WORK TASK -> Whenever a line in the records below holds the string "added", copy it out.

** ENTRIES SUPPLIED follows **

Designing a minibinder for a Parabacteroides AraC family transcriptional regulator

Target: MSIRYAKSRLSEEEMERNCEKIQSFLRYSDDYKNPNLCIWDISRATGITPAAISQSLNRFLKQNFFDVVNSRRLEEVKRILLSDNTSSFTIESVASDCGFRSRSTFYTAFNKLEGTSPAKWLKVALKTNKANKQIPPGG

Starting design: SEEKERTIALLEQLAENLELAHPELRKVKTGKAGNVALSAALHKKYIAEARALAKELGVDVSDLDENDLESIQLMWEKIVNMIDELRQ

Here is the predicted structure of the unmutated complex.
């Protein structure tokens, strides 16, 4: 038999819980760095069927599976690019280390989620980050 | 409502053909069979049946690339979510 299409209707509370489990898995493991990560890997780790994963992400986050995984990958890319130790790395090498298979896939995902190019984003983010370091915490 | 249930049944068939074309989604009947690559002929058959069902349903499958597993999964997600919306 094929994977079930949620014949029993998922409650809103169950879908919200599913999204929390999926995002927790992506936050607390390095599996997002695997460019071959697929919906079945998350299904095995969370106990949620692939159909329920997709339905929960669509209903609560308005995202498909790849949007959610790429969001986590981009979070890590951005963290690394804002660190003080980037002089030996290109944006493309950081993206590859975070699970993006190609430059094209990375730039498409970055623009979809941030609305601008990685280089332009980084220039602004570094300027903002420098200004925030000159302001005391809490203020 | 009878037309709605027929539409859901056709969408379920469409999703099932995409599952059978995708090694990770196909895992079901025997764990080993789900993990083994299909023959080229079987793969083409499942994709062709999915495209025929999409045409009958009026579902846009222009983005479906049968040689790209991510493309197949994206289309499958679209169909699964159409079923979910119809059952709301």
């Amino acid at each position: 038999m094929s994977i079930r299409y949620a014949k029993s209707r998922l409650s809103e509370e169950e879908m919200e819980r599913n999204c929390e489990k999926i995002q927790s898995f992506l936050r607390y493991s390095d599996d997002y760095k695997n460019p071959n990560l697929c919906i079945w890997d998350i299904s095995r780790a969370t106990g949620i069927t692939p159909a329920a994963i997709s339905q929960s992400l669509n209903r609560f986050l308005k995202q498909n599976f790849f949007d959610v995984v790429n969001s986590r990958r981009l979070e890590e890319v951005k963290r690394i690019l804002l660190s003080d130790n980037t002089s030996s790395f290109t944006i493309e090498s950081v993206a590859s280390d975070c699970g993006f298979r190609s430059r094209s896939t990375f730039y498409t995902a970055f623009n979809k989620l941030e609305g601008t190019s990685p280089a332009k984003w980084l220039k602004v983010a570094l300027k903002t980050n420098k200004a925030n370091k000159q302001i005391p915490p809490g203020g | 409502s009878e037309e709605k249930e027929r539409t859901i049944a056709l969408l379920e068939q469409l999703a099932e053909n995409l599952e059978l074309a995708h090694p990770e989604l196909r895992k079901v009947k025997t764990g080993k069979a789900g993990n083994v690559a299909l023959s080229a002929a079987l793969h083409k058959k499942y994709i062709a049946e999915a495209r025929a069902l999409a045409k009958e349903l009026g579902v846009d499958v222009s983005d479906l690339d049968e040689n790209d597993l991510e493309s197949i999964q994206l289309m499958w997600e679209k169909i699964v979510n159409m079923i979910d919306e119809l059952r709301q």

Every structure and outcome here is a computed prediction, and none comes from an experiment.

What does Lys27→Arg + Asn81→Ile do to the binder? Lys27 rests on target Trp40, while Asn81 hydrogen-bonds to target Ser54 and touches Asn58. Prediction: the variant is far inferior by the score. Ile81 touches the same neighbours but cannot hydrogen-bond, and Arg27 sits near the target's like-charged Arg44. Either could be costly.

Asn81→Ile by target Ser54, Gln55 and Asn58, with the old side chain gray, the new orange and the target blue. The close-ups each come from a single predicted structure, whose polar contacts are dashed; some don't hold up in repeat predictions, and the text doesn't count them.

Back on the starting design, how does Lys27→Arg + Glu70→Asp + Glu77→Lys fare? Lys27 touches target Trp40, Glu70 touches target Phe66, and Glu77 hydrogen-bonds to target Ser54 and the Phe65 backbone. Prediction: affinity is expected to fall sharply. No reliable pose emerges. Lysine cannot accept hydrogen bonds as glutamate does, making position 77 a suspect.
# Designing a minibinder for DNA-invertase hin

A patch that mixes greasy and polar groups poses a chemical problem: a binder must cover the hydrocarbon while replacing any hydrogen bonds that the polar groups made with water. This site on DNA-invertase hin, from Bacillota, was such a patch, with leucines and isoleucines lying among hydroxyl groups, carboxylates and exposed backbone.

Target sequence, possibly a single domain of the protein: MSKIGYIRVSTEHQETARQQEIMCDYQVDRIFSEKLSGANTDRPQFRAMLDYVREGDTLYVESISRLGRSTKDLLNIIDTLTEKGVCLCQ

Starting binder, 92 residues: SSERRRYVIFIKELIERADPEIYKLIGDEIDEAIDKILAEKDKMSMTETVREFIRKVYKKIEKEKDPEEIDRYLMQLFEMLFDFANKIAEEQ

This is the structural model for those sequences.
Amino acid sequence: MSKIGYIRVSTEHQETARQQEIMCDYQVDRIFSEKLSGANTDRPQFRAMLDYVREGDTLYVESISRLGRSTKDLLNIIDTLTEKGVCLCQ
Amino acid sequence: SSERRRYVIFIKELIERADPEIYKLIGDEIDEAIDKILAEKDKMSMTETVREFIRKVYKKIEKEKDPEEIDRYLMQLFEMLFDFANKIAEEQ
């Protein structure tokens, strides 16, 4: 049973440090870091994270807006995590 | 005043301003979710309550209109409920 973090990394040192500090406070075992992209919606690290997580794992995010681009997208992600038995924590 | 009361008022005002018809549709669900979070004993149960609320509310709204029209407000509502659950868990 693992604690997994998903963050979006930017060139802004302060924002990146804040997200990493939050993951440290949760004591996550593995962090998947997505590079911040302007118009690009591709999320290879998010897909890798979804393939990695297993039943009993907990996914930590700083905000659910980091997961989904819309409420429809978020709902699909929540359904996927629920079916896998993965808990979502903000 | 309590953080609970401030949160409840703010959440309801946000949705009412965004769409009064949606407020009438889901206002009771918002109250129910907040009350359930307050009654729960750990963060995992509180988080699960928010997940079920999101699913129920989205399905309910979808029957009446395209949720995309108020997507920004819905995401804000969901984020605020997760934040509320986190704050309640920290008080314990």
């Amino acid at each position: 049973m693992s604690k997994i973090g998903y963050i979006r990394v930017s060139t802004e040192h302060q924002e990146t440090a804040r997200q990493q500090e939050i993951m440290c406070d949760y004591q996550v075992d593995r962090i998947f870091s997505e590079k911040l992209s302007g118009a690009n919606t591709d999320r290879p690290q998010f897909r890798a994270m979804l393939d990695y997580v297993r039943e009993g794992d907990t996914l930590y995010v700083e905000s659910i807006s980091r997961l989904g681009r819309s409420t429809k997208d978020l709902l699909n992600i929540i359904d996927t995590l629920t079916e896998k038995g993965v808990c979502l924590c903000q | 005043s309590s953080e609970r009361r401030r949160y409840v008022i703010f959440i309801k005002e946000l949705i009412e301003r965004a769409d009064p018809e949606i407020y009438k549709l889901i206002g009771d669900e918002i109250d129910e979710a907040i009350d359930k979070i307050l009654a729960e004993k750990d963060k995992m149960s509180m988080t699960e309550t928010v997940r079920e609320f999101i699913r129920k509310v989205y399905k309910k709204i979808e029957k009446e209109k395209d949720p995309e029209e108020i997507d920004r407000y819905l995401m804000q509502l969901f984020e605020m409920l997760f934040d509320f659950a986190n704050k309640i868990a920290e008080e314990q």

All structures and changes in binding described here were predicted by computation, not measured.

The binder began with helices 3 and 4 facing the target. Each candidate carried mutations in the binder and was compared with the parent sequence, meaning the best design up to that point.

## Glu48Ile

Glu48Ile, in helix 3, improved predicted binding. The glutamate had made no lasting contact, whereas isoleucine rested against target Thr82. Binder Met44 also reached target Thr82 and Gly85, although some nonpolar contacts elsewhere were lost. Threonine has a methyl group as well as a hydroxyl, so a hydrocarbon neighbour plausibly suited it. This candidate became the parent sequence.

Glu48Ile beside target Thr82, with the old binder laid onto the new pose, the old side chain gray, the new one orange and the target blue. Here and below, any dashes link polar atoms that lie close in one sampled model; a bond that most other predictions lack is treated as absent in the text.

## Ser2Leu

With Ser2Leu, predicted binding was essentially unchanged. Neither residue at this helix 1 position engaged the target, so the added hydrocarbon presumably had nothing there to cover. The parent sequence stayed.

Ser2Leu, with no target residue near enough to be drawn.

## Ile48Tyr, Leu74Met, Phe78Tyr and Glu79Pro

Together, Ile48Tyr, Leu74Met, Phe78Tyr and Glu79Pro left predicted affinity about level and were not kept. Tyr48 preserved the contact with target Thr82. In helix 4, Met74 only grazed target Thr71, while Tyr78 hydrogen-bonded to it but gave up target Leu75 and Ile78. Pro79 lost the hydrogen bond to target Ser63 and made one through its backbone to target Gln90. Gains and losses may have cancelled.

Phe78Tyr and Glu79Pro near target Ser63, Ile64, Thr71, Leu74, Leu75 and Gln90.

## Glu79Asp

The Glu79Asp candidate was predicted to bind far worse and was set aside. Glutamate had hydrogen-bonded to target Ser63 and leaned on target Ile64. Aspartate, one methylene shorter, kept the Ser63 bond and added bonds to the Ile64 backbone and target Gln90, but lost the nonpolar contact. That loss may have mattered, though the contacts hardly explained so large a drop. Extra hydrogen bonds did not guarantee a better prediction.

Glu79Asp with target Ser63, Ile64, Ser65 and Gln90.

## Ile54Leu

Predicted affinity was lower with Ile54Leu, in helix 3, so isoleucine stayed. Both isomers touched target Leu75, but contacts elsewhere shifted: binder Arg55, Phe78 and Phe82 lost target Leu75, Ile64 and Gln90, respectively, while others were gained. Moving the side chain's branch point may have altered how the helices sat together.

** End of ENTRIES SUPPLIED **

TASK ANSWER ->
With Ser2Leu, predicted binding was essentially unchanged. Neither residue at this helix 1 position engaged the target, so the added hydrocarbon presumably had nothing there to cover. The parent sequence stayed.
The Glu79Asp candidate was predicted to bind far worse and was set aside. Glutamate had hydrogen-bonded to target Ser63 and leaned on target Ile64. Aspartate, one methylene shorter, kept the Ser63 bond and added bonds to the Ile64 backbone and target Gln90, but lost the nonpolar contact. That loss may have mattered, though the contacts hardly explained so large a drop. Extra hydrogen bonds did not guarantee a better prediction.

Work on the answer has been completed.